London pre-open: Stocks seen up ahead of BoE, ECB rate decisions

Sharecast

Published Feb 02, 2023 07:32

Updated Feb 02, 2023 07:42

London pre-open: Stocks seen up ahead of BoE, ECB rate decisions

Sharecast - The FTSE 100 was called to open 30 points higher at 7,791.

CMC Markets analyst Michael Hewson said: "Having seen the Federal Reserve hike rates yesterday evening by 25bps and signal that they are far from done, equity markets reacted by rallying strongly with the Nasdaq 100 surging to its highest levels since early September.

"For all of Fed chair Jay Powell’s insistence that more rate hikes were coming, and that the Fed was not looking at cutting rates this year, his failure to push back emphatically on direct questions about market expectations of rate cuts this year, as well as the loosening of financial conditions has created an even greater divergence between market pricing on rates, and the Fed’s expectations of how the economy is likely to evolve.

"To borrow a line from Cool Hand Luke, ‘what we’ve got here is a failure to communicate’.

"Long story short, the market thinks the inflation job is done, even if the Fed hasn’t arrived at that conclusion yet. Consequently, this goes a long way to explaining why US markets closed strongly higher and yields and the US dollar plunged to 9-month lows, with the euro hitting 1.1000 for the first time since April last year."

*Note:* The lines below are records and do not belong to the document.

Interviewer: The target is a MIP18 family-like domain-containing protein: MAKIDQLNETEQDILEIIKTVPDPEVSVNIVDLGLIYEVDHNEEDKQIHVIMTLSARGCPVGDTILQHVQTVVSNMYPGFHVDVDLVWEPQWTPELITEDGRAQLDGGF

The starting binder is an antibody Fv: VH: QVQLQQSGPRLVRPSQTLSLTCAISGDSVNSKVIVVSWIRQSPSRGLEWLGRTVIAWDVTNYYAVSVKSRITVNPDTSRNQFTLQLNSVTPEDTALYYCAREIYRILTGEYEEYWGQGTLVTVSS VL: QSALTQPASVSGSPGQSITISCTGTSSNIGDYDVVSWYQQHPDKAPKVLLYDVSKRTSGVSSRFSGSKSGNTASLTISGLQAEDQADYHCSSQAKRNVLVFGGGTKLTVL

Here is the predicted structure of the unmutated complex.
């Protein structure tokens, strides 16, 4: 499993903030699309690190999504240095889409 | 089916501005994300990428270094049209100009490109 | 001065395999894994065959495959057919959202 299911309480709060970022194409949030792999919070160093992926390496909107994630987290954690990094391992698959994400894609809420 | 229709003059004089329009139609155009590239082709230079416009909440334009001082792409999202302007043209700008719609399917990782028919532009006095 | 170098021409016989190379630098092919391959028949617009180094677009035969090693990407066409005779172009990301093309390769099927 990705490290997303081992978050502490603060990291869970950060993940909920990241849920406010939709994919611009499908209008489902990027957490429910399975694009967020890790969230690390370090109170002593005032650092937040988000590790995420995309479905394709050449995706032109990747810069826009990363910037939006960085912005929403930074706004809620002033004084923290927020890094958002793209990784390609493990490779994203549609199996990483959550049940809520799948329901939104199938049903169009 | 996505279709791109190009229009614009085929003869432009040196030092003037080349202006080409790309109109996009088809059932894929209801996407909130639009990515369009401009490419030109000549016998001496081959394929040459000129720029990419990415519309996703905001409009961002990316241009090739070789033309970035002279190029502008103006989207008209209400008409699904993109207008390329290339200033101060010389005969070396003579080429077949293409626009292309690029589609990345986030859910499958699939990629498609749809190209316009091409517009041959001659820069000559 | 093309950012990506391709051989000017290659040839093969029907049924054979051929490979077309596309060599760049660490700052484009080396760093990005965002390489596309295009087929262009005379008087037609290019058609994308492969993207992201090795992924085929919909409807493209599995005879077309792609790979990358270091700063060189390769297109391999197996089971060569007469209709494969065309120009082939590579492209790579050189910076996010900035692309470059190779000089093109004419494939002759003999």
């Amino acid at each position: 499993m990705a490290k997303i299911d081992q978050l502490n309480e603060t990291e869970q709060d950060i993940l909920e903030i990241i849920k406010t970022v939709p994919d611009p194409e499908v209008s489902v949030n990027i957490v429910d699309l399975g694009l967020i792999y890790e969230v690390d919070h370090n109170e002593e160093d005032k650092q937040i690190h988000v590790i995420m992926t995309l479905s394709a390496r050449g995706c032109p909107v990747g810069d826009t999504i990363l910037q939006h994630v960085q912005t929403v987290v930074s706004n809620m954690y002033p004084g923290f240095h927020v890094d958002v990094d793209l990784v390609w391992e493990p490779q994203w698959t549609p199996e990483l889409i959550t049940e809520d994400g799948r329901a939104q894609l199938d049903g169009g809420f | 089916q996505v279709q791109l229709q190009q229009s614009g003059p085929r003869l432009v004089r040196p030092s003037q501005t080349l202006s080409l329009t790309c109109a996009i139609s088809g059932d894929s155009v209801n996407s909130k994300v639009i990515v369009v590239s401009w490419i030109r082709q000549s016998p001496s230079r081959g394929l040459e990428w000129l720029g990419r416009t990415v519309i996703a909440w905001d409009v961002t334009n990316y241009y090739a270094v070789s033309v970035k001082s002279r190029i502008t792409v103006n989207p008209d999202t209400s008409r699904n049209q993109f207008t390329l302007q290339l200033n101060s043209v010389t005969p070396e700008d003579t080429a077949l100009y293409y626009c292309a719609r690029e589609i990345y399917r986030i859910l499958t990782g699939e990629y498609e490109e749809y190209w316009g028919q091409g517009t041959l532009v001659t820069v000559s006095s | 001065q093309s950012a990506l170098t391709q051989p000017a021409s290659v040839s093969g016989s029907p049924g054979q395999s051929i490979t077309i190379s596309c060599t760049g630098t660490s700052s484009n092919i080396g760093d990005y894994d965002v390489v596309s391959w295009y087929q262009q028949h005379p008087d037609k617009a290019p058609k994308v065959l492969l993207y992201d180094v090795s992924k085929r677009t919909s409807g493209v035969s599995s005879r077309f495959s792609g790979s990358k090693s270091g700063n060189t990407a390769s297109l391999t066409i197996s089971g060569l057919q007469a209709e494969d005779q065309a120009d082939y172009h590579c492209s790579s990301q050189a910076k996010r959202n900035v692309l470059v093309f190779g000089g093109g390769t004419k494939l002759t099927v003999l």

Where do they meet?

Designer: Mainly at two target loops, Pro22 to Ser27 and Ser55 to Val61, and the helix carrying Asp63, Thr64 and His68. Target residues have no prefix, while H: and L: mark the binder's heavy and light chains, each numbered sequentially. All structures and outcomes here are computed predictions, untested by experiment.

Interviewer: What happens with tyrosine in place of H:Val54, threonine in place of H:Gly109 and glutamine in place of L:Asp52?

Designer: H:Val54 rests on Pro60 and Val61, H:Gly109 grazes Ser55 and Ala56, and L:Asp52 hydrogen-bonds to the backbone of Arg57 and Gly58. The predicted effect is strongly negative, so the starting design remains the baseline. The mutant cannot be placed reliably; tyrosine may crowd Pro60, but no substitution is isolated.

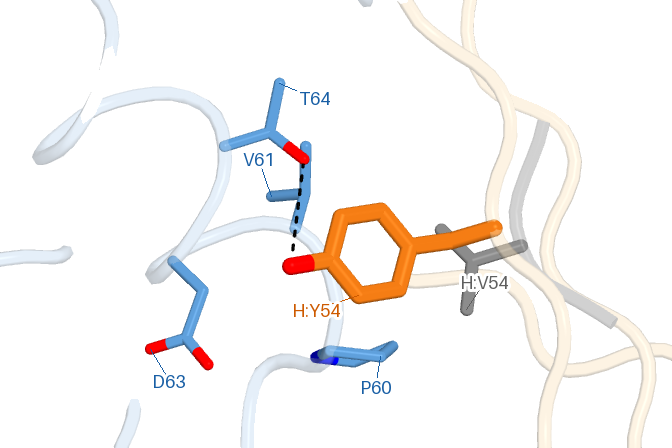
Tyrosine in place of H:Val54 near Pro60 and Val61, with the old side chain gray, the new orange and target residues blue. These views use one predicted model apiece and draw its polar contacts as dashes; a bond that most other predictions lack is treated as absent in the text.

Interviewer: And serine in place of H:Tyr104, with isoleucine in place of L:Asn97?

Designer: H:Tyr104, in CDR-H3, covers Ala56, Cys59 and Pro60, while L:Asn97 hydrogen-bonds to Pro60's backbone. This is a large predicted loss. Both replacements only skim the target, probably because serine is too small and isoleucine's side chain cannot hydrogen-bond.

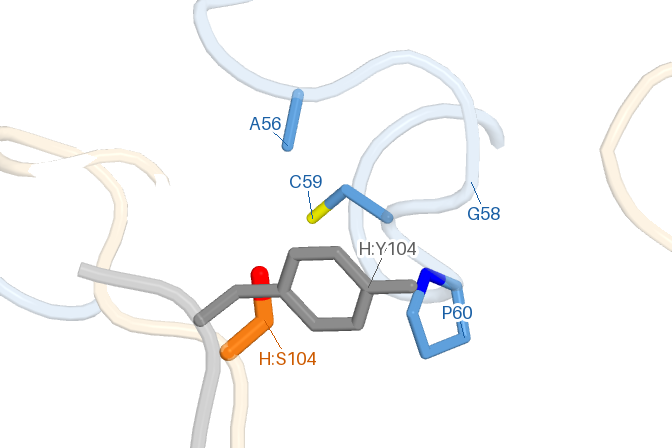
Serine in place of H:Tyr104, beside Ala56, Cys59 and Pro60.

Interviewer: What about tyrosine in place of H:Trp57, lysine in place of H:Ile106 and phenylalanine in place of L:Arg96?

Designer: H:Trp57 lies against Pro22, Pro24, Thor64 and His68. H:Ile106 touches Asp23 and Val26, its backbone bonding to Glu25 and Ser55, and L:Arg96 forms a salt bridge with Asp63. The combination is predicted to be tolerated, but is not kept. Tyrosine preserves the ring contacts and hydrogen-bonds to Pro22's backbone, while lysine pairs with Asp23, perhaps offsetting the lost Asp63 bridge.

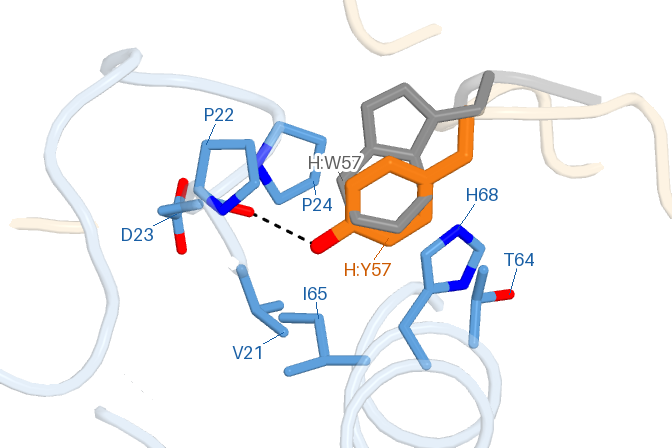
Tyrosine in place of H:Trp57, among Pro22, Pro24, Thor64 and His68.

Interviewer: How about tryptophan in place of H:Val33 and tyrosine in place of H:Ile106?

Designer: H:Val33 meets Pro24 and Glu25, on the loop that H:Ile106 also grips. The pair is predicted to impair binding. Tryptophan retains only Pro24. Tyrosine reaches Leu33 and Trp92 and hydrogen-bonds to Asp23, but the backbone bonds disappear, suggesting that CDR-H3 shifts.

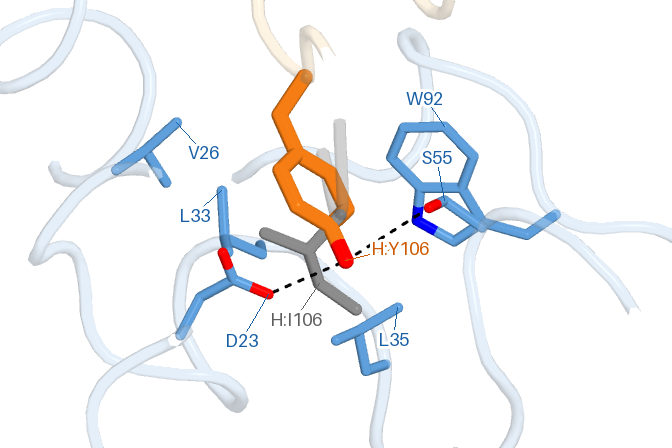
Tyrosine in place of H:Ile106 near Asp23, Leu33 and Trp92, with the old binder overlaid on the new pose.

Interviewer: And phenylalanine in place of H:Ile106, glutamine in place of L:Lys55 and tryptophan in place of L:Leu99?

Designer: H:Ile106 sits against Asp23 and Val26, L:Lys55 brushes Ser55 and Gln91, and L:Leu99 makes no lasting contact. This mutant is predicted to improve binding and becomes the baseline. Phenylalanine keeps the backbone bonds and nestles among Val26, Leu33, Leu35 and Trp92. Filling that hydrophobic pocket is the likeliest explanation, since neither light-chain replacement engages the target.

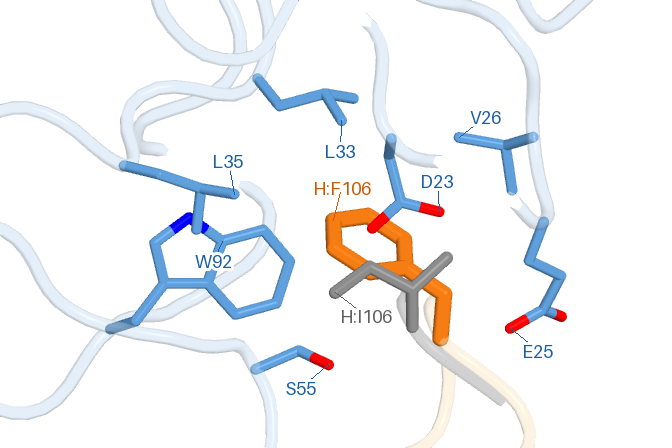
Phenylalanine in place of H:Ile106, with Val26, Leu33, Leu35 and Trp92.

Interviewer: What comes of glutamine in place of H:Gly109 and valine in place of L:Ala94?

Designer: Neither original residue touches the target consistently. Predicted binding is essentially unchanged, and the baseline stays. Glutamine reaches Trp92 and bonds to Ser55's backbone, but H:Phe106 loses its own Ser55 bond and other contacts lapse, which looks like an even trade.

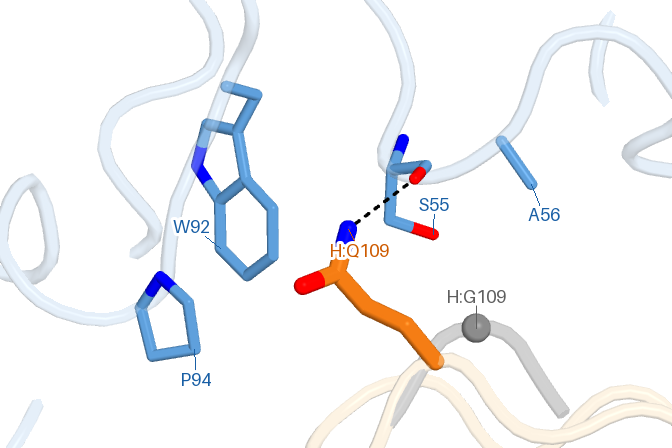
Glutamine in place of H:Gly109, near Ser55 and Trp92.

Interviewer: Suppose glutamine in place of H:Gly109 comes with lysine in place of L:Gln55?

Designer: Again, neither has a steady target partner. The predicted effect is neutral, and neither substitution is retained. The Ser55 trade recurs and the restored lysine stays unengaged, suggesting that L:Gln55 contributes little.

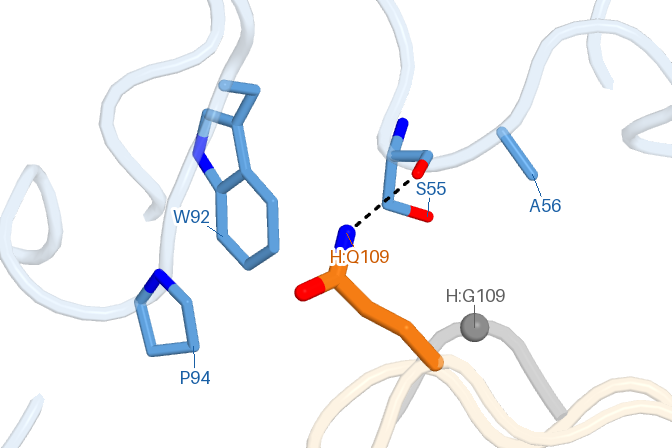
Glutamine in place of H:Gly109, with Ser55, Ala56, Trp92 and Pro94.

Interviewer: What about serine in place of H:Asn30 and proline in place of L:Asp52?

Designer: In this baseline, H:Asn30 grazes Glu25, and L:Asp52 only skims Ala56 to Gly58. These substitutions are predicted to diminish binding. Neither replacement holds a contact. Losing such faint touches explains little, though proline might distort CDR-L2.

Rate decisions are due from the Bank of England and ECB at midday and 1315 GMT, respectively.

The BoE is expected to lift rates for the tenth month in a row to 4% - the highest level since autumn 2008 - as it looks to tackle inflation. The ECB, meanwhile, is also expected to raise rate by 50 basis points even after data showed this week that consumer price inflation in the eurozone fell in January to 8.5% from 9.2% in December. This was ahead of expectations of 9% and the lowest level since last May.

In corporate news, oil and gas giant Shell (LON:RDSa) posted a record fourth-quarter profit of $9.8bn driven by higher trading from its liquefied natural gas (LNG) operations.

Annual earnings doubled to $39.87bn, also a record, as the company cashed in on soaring energy prices inflamed by Russia's invasion of Ukraine a year ago. The full year dividend was lifted 16% to $1.03 a share.

Shell also announced a new share buyback programme of $4bn, which is expected to be completed by the first quarter 2023 results announcement.